First Word: Tessa Too-Kong: Charm

I said, “He had three wives, so he must have had a lot of charm…” 
            I refer to Nelson Mandela, whose Memorial Service we had attended that morning.   Charm is magnetic, electric.  Take bee charmers – it must be all about energy fields and the aura that surrounds powerful men – it’s almost palpable, as if they have been bathed in iridescence. I saw an Internet video taken by the passing NASA Juno spacecraft of the Earth and Moon – the first image ever – and it wasn’t a stationary globe sitting in space, but a spinning orb on a mission with a defined path, too incredible, a fascination most marvelous, mesmeric, a “heavenly waltz” indeed. 
            So must charm become mesmeric –and if it has purpose, then it must become invincible.  Charm with righteous purpose, majestic… but it’s all too easy to fall for the other kind of charm, the empty platitudes and words of wisdom with no depth, no trueness, no clarity – the kind that seeks to emulate what true magnetism achieves, but with the sole purpose of self-aggrandizement.
            So, what does it take to be discerning? How do you know when you have found the true Mandiba, the One to follow, and when you have been fooled by the false prophets, the Lucifers of this world? Youthful idealism can be led astray. What of the times when Mandela was an outcast and a rebel? What kind of courage would it have taken to continue to follow him then? It is a reminder of the suffering of Christ. The challenge is to find the courage, once you have found discernment. It takes a lifetime.

Thursday, January 2, 2014

Tuesday Prompt: Ellen Hawkins: Tongue

Tongue


Cat got your tongue? A teasing question posed by adults to shy children. The child inevitably remains dumb, hoping someone will save him from this puzzling person who is making no sense. There is no cat. The boy’s tongue is where it belongs, in his mouth.
Why do we do this– put small children at a disadvantage with our nonsensical jibes?  Perhaps it’s related to the Santa Clause game in which we tell kids that a jolly gentleman delivers a gift to every child on earth at Christmas– all on the same night.  We prop up the lie with helpers, reindeer and even a wife, the whole wrapped in sleigh-bells, hot cocoa and twinkling lights. We adults tell the story; the children listen, agape. We smile; they sleep, believing our tales.
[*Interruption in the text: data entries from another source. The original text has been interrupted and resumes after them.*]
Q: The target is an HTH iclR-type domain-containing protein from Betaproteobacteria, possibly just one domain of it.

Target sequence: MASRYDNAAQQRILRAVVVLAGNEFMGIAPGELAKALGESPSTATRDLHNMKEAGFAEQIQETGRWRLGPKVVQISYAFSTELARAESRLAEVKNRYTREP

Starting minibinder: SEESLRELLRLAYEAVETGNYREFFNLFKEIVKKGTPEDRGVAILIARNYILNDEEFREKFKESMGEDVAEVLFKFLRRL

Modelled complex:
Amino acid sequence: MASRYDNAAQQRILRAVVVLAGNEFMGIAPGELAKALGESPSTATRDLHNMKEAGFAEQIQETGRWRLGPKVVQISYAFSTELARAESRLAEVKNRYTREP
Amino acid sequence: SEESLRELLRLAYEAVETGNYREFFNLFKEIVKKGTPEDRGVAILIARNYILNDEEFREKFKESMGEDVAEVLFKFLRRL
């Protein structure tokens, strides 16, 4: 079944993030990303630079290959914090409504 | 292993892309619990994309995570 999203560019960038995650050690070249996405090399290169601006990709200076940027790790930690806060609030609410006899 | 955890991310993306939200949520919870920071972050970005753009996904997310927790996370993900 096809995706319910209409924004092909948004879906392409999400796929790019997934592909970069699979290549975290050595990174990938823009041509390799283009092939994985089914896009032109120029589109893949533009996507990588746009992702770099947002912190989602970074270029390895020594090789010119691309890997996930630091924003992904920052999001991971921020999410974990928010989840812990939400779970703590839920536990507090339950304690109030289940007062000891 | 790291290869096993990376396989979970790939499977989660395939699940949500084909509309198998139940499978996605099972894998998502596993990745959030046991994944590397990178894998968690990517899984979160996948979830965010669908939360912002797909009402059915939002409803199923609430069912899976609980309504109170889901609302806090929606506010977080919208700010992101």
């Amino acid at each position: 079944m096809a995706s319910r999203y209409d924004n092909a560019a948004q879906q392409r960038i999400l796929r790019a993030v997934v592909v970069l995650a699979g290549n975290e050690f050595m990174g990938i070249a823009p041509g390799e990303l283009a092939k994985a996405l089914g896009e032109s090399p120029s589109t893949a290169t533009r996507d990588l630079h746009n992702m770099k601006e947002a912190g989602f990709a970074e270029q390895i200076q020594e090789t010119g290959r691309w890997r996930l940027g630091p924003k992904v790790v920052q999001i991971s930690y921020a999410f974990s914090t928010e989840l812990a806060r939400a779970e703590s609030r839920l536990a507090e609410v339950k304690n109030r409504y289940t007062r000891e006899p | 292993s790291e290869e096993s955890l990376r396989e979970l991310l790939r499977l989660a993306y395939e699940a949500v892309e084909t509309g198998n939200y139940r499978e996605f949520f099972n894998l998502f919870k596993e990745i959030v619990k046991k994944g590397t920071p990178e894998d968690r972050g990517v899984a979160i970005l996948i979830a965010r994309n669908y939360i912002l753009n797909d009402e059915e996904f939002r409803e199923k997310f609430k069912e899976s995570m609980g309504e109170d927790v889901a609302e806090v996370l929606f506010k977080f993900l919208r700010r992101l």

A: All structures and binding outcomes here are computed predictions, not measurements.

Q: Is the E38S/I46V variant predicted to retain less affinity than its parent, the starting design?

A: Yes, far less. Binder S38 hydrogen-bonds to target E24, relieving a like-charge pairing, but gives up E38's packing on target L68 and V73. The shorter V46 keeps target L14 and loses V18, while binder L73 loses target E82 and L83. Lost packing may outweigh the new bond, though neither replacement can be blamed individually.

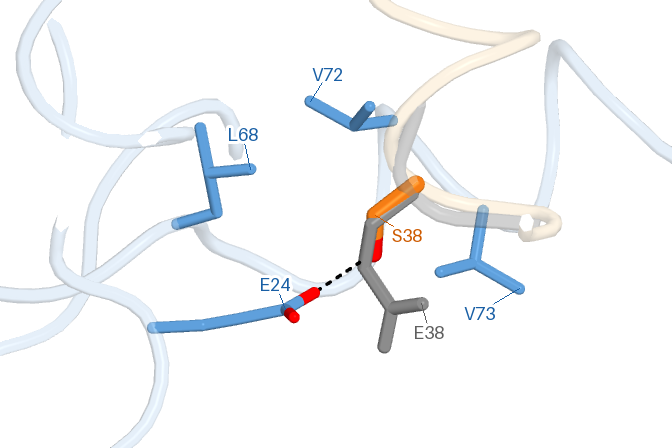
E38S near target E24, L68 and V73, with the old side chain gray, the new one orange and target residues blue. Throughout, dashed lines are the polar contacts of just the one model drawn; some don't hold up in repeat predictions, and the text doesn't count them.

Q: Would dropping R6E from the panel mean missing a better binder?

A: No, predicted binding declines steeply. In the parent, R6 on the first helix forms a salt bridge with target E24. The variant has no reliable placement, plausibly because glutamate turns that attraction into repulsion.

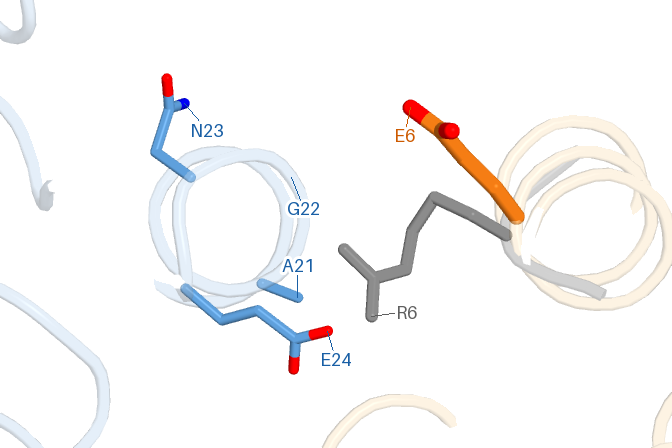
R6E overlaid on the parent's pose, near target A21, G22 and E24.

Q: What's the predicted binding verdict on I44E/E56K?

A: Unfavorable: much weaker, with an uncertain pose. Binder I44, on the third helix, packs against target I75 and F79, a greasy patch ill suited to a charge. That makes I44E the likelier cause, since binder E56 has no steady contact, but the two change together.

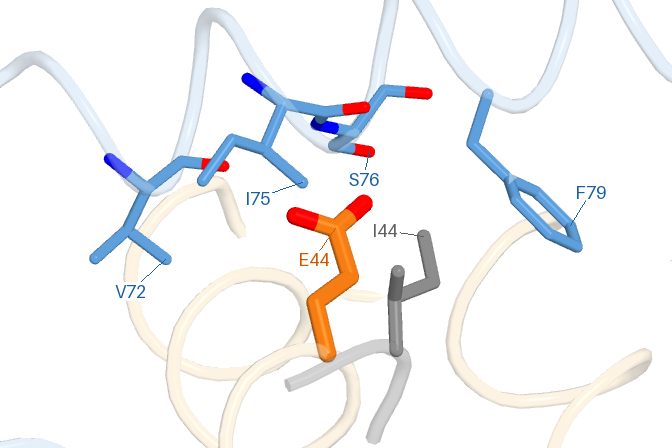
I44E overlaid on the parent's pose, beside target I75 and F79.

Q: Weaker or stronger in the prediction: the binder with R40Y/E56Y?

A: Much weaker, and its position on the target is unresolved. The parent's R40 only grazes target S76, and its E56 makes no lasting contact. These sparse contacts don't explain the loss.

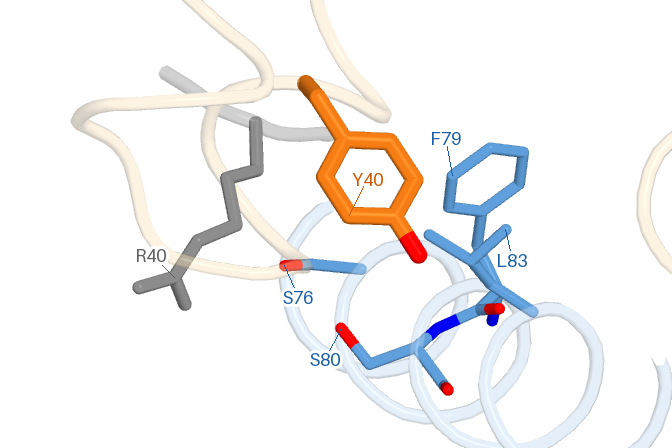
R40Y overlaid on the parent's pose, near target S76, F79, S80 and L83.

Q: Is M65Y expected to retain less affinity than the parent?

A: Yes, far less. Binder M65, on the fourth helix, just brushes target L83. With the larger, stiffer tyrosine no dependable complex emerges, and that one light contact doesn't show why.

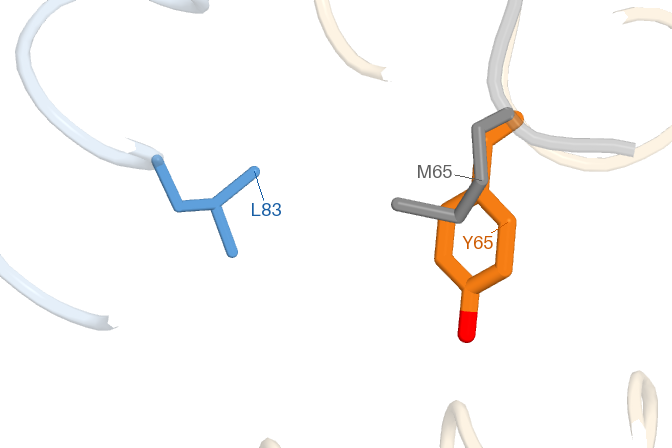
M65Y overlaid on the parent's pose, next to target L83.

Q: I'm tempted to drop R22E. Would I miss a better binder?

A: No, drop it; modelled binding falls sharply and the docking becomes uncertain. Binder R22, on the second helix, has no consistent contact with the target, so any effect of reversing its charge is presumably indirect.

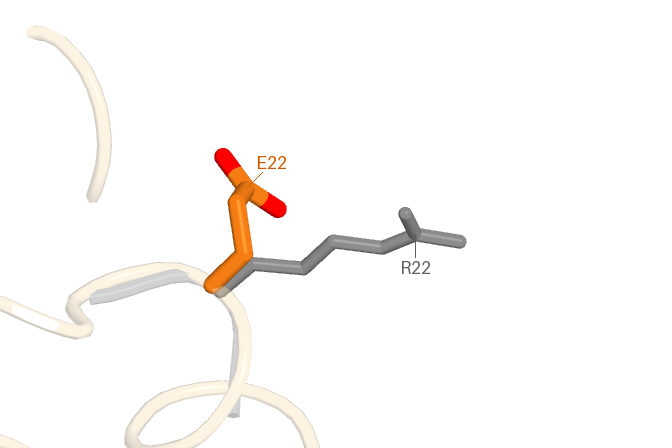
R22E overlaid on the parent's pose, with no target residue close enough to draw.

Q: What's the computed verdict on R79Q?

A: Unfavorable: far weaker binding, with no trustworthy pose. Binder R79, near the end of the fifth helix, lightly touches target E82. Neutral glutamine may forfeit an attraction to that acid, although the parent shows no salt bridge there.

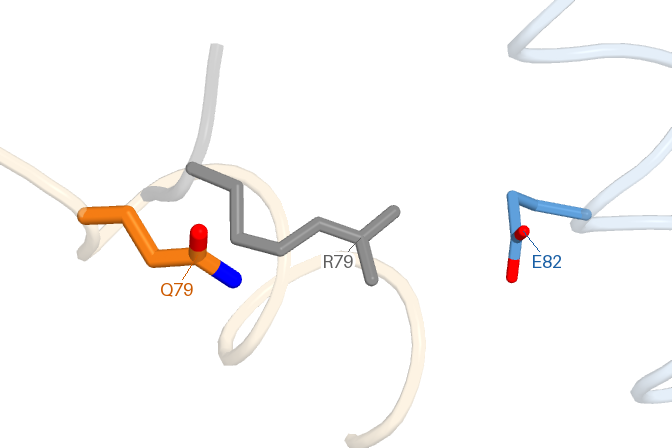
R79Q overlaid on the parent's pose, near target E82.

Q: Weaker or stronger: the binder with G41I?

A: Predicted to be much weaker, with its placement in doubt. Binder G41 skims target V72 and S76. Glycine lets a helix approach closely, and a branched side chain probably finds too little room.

That is, until the child arrives at an age when he begins to trusts his reason more than the adults around him.
By then he has learned that the question, ‘Cat got your tongue?’ has nothing to do with cats or tongues but everything to do with communication.  People—adults and kids alike—are supposed to talk to one another. When we meet, we’re expected to shake hands, give kisses, say, ‘How are you’. If we meet royalty we must bow or curtsy; if we meet the maid we must refrain from curtsying. Each is put in his or her own place. We must make eye contact, or avoid making eye contact. We must shake hands, but which one is the clean one? We must kiss the left cheek first; no the right one. It is all learned from the bottom up, from childhood to adulthood: the how and when to speak to others, and what to believe of the words they offer in return.
            “It’s a pleasure.” 
            “Aren’t you David’s….girlfriend?” 
            "Well, well, well. What have we here?” 
Language is at the heart of all communication. We judge and are judged by it. The child learns something of this the first time he is asked, ‘Cat got your tongue?’